June 18, 2019 (1 min read)

TRAC, June 18, 2019

"The latest case-by-case records from the Immigration Courts indicate that as of the end of May 2019 one or more removal hearings had already been held for nearly 47,000 newly arriving families seeking refuge in this country. Of these, almost six out of every seven families released from custody had shown up for their initial court hearing. Usually multiple hearings are required before a case is decided. For those who are represented, more than 99 percent had appeared at every hearing held. See Figure 1. Thus, court records directly contradict the widely quoted claim that "90 Percent of Recent Asylum Seekers Skipped Their Hearings."

Under our current system, there is no legal requirement that immigrants actually receive notice, let alone timely notice, of their hearing. Given many problems in court records on attendance and in the system for notifying families of the place and time of their hearings, these appearance rates were remarkably high.

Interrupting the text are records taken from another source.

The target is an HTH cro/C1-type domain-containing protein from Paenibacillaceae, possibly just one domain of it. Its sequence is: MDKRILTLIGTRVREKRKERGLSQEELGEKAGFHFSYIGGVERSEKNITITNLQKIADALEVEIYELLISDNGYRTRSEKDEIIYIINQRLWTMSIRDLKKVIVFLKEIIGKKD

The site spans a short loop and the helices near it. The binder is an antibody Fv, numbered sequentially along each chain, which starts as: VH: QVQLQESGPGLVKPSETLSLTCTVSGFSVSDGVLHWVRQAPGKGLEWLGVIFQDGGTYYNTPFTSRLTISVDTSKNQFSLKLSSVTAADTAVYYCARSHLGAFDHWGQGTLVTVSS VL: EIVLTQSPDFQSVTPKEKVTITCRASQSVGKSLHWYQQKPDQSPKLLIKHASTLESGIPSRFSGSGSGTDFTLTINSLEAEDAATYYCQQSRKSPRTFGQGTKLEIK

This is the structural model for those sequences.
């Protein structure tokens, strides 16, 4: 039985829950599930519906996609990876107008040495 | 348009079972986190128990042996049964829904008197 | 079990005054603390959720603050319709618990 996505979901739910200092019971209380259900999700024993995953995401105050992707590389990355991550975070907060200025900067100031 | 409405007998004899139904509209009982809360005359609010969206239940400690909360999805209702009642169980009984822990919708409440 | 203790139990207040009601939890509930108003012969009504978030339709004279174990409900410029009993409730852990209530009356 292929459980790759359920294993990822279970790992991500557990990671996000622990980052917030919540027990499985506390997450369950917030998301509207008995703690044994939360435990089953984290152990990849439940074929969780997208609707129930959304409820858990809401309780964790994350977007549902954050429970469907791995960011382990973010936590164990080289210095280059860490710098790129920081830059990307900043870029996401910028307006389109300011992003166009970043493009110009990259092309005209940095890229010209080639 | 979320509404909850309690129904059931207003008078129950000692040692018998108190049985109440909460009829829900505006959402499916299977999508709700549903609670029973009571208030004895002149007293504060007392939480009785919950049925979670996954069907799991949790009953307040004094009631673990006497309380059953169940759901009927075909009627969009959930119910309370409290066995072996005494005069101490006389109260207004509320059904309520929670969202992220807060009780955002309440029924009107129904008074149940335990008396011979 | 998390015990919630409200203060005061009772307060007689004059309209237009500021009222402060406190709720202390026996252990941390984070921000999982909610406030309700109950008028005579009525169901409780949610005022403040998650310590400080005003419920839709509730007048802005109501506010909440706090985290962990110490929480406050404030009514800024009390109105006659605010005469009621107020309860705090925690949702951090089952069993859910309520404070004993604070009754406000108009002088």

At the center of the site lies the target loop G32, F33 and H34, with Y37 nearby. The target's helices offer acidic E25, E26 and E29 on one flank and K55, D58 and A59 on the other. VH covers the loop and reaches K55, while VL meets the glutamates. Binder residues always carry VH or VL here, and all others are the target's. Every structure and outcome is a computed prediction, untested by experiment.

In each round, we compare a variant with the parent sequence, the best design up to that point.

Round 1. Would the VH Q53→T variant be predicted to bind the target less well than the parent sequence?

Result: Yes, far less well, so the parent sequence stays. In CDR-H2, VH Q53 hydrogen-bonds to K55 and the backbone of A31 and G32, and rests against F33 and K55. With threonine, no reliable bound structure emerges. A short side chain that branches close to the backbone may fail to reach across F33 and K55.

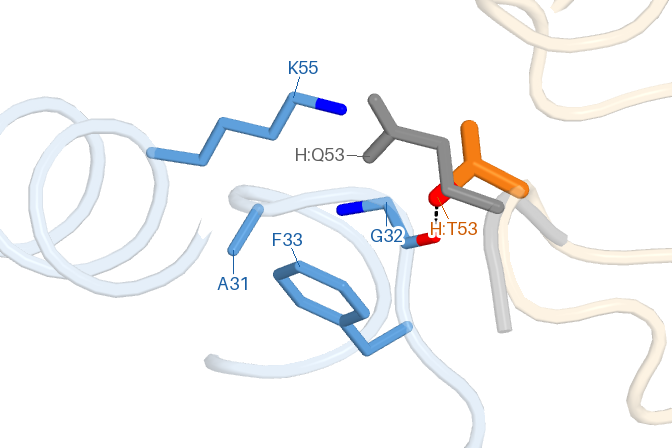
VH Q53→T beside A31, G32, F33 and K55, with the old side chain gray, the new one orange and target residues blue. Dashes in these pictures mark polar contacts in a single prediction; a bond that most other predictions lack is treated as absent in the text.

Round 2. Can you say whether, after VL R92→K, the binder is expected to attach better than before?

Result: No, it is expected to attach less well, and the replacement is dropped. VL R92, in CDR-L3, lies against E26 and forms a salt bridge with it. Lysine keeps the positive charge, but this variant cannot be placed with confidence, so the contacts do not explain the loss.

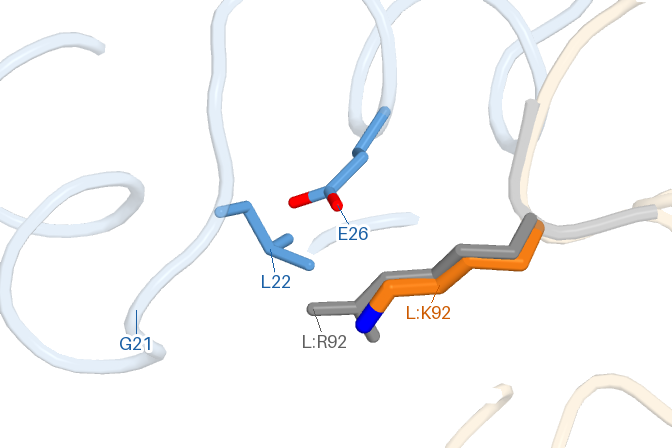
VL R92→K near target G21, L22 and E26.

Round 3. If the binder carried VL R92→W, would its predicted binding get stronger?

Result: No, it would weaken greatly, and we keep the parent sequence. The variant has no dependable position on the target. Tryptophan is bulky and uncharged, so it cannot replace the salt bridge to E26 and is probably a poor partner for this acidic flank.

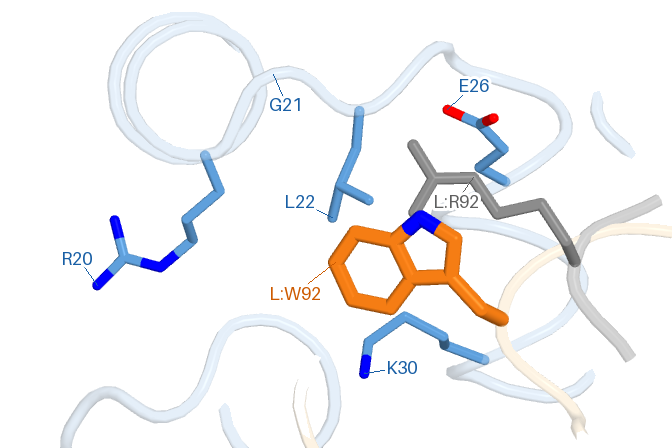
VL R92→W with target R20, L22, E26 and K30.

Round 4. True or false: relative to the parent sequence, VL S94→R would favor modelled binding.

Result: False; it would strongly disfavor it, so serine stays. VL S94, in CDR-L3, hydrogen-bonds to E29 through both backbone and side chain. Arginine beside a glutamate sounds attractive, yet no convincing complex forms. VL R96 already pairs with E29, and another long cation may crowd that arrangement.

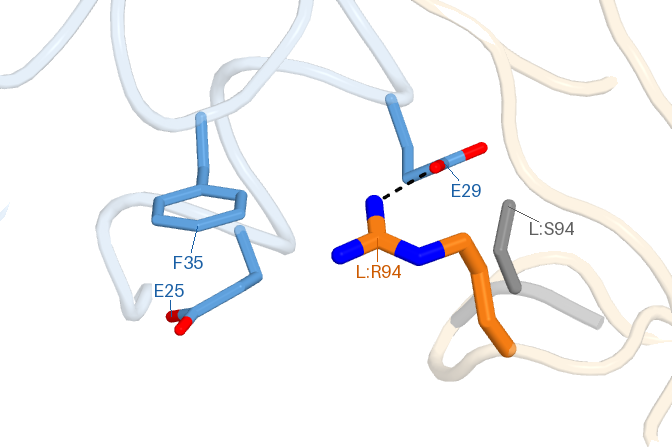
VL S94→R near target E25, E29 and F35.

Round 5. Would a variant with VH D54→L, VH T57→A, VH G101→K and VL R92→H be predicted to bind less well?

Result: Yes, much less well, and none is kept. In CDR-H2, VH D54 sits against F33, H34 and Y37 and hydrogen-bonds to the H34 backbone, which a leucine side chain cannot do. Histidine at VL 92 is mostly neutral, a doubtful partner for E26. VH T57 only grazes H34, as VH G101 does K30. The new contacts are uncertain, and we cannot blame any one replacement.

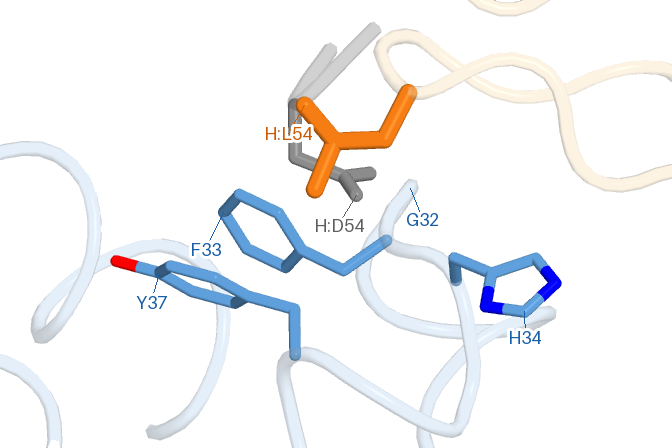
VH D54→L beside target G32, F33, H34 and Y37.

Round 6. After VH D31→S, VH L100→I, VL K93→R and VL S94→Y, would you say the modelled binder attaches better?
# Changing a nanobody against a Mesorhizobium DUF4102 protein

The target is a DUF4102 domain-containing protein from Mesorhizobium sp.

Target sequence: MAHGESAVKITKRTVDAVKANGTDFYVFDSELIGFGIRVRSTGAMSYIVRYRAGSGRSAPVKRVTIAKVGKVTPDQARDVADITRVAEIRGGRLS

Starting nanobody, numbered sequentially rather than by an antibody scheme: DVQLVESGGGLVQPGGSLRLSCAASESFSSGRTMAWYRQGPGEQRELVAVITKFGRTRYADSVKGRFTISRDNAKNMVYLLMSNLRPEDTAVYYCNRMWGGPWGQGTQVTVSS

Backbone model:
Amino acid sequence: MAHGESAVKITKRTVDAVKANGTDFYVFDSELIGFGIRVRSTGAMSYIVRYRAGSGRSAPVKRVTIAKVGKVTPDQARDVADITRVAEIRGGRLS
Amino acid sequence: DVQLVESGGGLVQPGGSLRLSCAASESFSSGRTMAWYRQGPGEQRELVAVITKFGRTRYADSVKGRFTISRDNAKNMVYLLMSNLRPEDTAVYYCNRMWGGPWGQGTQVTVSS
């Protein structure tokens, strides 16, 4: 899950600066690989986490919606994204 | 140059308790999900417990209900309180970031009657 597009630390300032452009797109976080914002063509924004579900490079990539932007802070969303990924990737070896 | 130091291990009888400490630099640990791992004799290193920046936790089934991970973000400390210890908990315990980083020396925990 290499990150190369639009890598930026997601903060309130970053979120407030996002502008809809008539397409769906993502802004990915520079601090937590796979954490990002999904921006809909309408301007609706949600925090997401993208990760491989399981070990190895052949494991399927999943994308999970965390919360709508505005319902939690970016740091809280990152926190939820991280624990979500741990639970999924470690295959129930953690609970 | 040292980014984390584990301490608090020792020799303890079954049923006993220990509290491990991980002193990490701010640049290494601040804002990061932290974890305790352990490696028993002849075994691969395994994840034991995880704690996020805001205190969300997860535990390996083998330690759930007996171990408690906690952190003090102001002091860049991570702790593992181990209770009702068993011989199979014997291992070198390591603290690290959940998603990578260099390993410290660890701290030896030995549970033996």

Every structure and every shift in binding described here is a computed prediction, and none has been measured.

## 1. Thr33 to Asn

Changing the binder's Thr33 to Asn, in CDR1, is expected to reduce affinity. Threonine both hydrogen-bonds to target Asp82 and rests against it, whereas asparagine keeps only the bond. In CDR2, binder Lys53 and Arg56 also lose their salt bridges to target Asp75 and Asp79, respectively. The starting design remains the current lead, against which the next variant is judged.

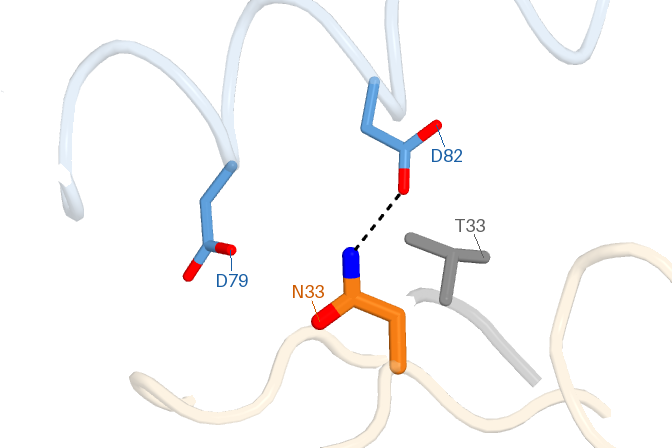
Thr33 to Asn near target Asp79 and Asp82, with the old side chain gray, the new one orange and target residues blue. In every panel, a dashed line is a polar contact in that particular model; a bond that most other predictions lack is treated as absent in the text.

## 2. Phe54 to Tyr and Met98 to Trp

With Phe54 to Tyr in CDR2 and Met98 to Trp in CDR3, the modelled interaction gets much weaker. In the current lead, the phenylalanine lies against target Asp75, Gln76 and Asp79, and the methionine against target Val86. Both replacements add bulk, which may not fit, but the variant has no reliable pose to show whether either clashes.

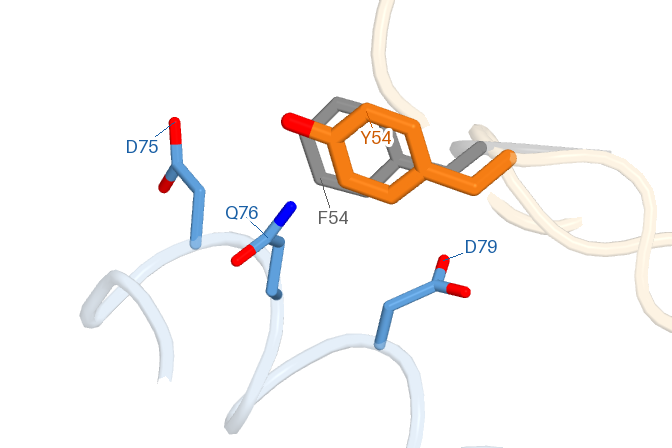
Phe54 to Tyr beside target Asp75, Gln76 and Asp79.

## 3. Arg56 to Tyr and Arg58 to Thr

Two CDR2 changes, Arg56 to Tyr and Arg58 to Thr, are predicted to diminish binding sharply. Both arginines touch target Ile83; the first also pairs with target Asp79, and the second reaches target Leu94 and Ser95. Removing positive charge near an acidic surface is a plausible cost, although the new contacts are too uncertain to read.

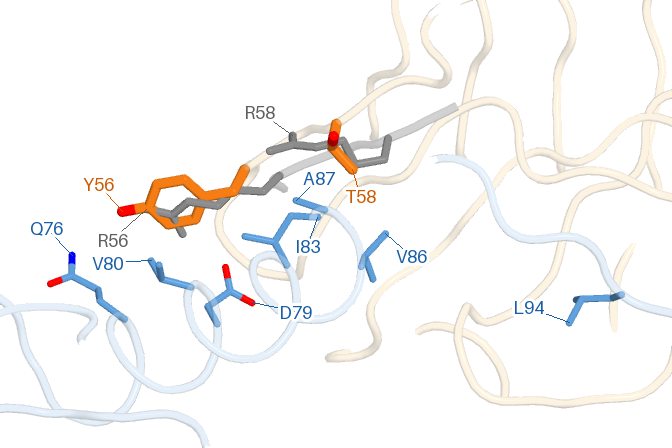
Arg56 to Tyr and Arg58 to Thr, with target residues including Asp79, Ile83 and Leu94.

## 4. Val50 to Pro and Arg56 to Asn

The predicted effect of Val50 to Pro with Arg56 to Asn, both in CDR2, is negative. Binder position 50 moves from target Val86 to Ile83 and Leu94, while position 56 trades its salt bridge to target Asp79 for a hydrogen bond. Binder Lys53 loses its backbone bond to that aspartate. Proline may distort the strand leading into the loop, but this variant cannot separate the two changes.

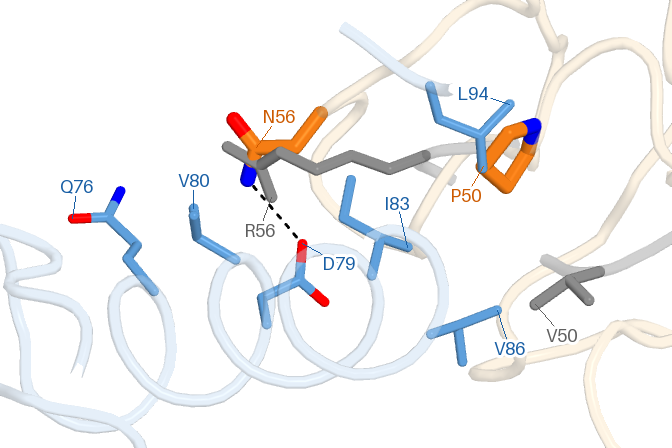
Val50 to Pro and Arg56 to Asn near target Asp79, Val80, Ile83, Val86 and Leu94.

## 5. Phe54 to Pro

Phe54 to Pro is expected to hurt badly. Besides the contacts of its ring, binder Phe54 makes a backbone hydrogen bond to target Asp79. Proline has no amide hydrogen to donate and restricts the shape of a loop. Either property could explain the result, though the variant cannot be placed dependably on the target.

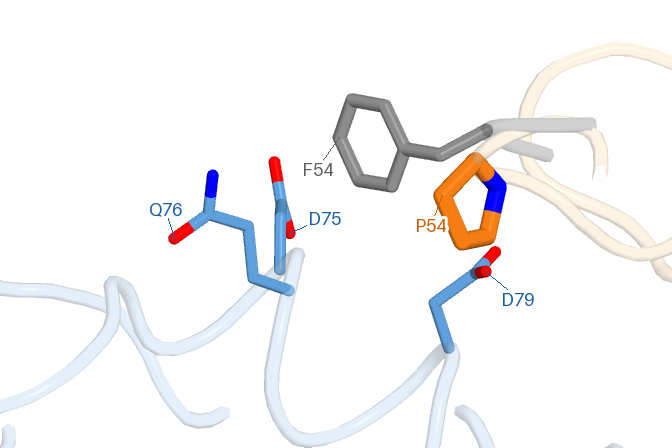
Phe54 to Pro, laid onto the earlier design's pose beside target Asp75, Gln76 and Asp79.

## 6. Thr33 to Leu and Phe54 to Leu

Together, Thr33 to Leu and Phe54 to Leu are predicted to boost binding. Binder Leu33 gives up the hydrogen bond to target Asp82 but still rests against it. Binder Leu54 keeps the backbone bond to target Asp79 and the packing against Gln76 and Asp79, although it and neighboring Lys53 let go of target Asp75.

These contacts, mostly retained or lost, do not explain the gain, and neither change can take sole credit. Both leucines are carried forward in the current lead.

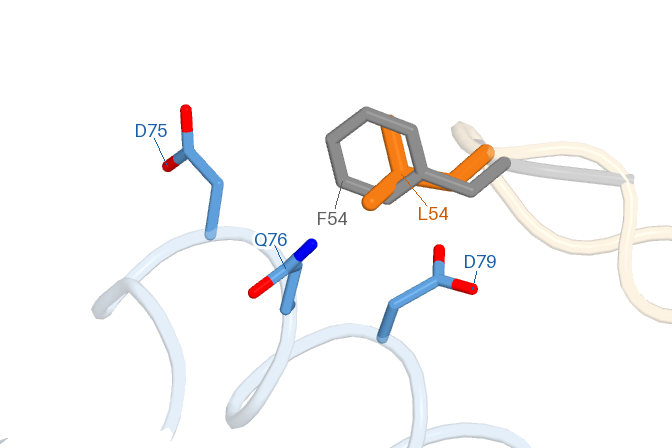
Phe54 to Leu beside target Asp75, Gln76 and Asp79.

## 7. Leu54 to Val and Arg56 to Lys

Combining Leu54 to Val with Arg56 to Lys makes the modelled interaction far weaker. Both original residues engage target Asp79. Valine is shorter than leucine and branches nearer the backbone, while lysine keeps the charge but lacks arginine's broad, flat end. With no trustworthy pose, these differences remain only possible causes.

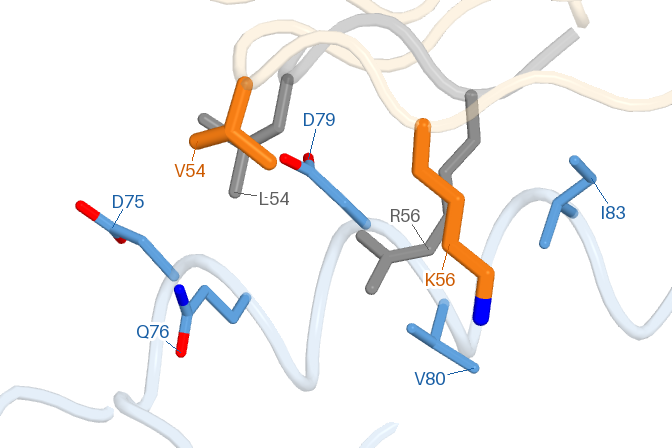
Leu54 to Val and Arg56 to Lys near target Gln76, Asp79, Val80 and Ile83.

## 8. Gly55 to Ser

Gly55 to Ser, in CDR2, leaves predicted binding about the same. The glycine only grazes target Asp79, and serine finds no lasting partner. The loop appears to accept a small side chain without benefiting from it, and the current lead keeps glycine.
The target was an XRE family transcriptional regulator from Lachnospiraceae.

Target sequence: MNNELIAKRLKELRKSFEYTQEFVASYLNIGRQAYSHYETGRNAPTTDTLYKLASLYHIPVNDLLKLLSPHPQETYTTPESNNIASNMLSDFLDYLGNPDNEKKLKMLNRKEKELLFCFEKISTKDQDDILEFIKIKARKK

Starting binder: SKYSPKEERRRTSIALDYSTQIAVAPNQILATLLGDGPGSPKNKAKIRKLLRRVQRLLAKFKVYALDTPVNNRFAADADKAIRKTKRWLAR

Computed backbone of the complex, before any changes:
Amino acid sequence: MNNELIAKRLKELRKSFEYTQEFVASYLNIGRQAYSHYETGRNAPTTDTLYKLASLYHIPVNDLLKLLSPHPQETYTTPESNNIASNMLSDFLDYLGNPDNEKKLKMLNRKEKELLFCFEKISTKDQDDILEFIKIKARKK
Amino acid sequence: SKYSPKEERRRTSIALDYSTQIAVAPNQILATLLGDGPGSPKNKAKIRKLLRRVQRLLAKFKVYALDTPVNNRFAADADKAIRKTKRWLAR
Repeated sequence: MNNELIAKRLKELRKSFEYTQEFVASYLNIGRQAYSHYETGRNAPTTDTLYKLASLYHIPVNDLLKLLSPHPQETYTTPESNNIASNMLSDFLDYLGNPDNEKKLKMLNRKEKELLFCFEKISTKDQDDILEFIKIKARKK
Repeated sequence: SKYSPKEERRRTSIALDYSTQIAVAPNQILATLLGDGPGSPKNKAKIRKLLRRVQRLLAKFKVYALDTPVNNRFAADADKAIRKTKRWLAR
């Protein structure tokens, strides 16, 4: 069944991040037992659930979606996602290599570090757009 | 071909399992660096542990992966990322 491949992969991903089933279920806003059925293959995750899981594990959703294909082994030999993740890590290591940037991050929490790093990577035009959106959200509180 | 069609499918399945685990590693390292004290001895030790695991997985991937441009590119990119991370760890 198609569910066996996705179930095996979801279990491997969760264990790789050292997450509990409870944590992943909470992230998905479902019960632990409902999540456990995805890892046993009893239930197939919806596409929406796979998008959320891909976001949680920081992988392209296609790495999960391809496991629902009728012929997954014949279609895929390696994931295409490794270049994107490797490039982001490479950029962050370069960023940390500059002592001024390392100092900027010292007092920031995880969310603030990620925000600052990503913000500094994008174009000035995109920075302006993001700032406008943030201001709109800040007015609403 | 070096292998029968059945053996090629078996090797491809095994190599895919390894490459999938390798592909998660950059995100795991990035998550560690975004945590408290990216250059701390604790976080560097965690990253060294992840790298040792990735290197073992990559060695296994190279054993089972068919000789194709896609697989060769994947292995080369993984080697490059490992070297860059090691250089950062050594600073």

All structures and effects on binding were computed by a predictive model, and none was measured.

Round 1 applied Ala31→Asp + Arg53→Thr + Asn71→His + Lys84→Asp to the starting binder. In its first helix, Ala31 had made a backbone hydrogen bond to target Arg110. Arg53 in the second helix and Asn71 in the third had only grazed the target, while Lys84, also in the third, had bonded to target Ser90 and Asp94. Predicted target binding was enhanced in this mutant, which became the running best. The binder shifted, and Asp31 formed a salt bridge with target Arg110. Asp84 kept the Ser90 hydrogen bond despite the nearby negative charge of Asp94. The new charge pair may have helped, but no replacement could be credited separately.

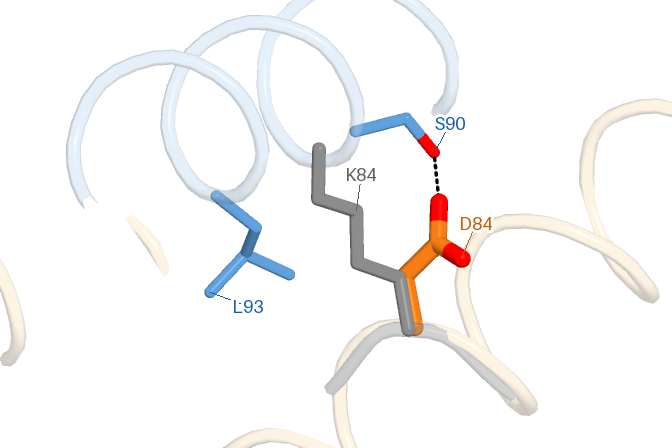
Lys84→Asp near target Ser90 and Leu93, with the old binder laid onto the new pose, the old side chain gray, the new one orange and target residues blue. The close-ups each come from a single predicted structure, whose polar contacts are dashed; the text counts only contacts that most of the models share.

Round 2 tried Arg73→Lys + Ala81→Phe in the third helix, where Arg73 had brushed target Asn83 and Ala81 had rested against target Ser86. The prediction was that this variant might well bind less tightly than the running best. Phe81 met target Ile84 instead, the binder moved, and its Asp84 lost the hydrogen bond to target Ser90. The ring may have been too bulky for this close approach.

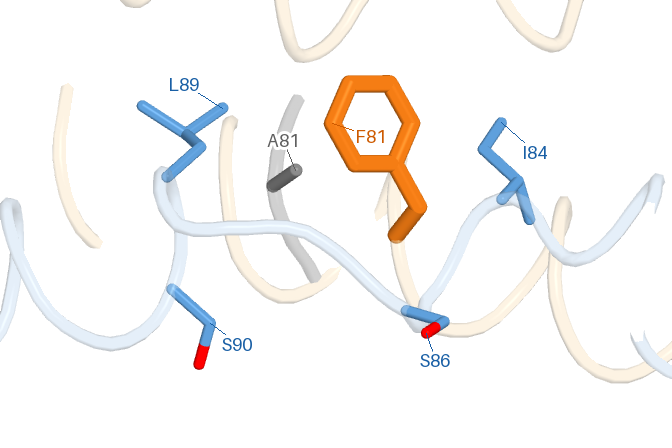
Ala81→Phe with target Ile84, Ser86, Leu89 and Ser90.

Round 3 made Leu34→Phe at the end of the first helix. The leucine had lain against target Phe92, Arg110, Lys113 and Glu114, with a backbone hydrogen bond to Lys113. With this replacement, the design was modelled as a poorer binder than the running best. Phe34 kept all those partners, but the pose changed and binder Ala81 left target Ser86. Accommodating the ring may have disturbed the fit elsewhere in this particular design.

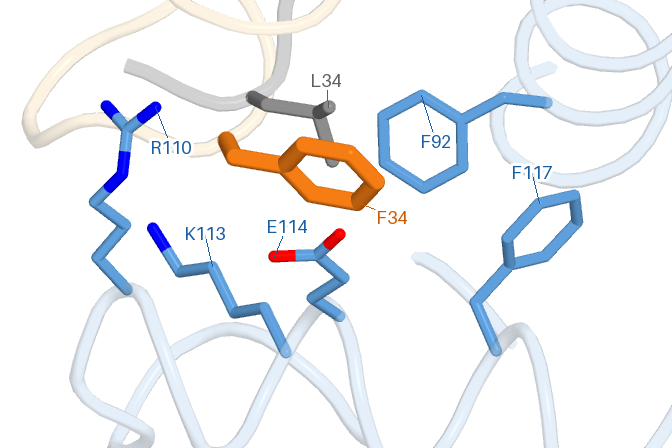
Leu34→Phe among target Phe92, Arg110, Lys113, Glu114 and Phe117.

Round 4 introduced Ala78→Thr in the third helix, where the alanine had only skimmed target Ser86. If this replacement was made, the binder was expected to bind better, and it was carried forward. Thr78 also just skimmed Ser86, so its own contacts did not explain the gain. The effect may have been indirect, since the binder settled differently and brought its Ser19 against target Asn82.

... There can be additional problems at the court's end. As of the end of May, TRAC's examination of court records showed that, symptomatic of the problem of families receiving timely hearing notice, there were nearly ten thousand "phantom" family cases on the court's books. These were cases entered into the Immigration Court's database system but with little information apart from a case sequence number. The date of the NTA, its filing date, charges alleged, and particulars on the family were all empty. Virtually all information on these phantom NTAs was blank - yet this is the same system used by court personnel to manage sending hearing notifications."